Added yet another camera to the fleet, the new Nikon 1 J1. A lot of noise has been made about this camera, since it’s Nikon’s first foray into the market sector of small mirrorless interchangeable lens cameras. Everyone was expecting a larger sensor, and it’s missing this and that, but I think we are in the age of “good enough.” Cameras are meant to be used, and every tool out there has some strength over another.
There are plenty of resources out there that can inform consumers on sensor sizes and checklist features, but the reasons I personally wanted this camera are:
- It’s silent. Mirrorless doesn’t automatically mean a camera won’t have a loud mechanical shutter. This Nikon only has an electronic shutter. This can come in handy during wedding ceremonies, stage performances, and speakers at the podium. (The more expensive older brother the V1 has a selectable mechanical shutter of 1/250 sec for flash purposes) The Micro 4/3 cameras from Olympus and Panasonic are great cameras, but there’s no reason why they should ever make the “klacking” noise. The Sony NEX series also have a noticeable shutter.

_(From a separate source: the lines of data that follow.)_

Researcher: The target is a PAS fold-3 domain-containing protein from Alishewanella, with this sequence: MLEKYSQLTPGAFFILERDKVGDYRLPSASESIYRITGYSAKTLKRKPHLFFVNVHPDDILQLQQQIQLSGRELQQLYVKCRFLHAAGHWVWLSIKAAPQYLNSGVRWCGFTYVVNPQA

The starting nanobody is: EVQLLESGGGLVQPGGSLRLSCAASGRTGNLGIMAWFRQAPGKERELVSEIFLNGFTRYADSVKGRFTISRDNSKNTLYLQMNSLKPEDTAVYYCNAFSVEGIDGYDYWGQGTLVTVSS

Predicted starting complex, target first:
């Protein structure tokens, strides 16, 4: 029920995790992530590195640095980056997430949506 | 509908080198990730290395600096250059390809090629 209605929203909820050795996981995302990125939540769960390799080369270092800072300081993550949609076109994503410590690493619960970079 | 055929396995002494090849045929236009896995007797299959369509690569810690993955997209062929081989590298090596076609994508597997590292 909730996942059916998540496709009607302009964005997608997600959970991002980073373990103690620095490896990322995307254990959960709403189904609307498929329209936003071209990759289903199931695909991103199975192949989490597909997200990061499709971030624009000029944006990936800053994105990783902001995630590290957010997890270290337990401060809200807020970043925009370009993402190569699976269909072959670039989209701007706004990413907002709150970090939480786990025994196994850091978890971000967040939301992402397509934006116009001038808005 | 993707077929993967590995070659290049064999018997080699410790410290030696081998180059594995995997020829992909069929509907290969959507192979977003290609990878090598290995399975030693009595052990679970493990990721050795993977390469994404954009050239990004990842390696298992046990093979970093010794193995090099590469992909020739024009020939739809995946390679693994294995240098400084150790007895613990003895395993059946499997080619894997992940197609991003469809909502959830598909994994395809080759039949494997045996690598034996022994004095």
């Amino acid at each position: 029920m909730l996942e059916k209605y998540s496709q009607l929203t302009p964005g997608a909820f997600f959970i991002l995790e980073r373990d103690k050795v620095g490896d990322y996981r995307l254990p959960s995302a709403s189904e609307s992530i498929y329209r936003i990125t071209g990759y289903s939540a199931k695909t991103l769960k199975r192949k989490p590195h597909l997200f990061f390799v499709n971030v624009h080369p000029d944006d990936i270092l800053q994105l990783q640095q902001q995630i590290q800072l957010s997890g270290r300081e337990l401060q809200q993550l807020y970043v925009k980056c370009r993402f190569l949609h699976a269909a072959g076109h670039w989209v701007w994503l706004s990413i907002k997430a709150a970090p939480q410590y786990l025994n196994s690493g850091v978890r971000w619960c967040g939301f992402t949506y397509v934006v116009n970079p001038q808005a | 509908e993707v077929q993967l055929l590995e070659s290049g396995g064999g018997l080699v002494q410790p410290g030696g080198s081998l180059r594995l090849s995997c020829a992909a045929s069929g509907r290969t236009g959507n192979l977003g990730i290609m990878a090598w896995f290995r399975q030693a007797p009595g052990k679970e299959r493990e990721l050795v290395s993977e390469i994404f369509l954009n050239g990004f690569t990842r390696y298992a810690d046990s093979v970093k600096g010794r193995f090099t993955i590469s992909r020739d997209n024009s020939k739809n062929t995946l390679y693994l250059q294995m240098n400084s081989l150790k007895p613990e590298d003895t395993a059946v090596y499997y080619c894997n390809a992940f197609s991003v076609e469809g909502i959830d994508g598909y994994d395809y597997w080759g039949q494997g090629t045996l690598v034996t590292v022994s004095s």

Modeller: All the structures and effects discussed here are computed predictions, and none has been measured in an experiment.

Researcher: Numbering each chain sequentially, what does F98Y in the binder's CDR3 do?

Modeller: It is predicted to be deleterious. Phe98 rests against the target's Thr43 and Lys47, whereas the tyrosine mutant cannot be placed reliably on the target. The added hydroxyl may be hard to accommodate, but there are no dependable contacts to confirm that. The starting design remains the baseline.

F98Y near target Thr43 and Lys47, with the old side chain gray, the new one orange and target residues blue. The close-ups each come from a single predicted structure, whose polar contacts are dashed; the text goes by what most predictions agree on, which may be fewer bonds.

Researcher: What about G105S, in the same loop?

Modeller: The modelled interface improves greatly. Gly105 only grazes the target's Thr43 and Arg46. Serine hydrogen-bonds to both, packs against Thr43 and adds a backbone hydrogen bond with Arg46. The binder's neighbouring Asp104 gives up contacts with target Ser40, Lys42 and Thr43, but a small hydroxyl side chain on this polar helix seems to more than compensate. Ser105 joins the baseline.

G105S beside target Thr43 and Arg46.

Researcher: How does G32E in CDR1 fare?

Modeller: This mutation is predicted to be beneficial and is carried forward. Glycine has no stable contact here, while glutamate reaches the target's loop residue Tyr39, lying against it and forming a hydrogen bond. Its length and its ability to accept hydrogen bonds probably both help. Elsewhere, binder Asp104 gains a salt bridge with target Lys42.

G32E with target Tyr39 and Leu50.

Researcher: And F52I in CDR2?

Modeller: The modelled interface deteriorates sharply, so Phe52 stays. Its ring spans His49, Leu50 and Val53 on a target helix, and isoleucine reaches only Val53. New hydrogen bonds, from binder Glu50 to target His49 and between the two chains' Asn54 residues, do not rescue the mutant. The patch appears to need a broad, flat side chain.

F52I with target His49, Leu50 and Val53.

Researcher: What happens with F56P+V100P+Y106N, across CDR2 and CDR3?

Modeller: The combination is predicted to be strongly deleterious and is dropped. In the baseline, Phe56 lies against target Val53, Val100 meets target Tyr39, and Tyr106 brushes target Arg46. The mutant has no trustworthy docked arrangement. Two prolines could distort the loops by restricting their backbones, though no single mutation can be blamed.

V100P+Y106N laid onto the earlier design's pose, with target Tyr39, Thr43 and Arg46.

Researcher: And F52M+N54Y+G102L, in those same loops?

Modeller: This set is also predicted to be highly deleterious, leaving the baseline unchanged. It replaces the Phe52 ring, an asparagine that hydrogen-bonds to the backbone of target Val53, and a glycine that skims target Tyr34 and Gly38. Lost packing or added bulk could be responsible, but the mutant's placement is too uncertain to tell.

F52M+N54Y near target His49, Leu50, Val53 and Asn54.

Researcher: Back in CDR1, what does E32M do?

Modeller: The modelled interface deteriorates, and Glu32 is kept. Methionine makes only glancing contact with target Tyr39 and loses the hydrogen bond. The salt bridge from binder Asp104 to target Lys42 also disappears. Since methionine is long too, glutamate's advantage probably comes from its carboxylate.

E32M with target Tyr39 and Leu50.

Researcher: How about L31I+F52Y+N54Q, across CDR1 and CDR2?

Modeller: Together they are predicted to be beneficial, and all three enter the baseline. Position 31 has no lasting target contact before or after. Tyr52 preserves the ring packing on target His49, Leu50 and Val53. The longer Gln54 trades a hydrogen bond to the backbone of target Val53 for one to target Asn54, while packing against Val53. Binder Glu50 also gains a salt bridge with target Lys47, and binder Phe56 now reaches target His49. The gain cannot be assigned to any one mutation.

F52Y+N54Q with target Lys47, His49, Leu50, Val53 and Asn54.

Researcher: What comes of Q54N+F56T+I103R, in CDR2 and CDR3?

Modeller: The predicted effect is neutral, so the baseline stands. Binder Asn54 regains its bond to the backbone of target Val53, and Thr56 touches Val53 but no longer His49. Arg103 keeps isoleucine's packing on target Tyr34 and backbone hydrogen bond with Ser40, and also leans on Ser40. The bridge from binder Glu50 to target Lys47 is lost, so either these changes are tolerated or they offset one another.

- The autofocus is very quick. Seeing the continuous AF in the movie mode recalls a video camera. For situations and outings where this camera would be best suited (at the park with friends or kids) sometimes you don’t want to deal with the complexities of almost all cameras. Coming from a person that shoots manual focus on my “A” camera, even I get tired of it. I definitely see this on-sensor AF module making its way up to the larger pro bodies.
- You can take still images while shooting 1080 HD video, without interrupting the action (sadly the camera does register the button click in the audio). In 1080 60i, you can shoot up to 15 8+ megapixel images while the video is being recorded. With the other smaller resolutions, you get basically a screen grab.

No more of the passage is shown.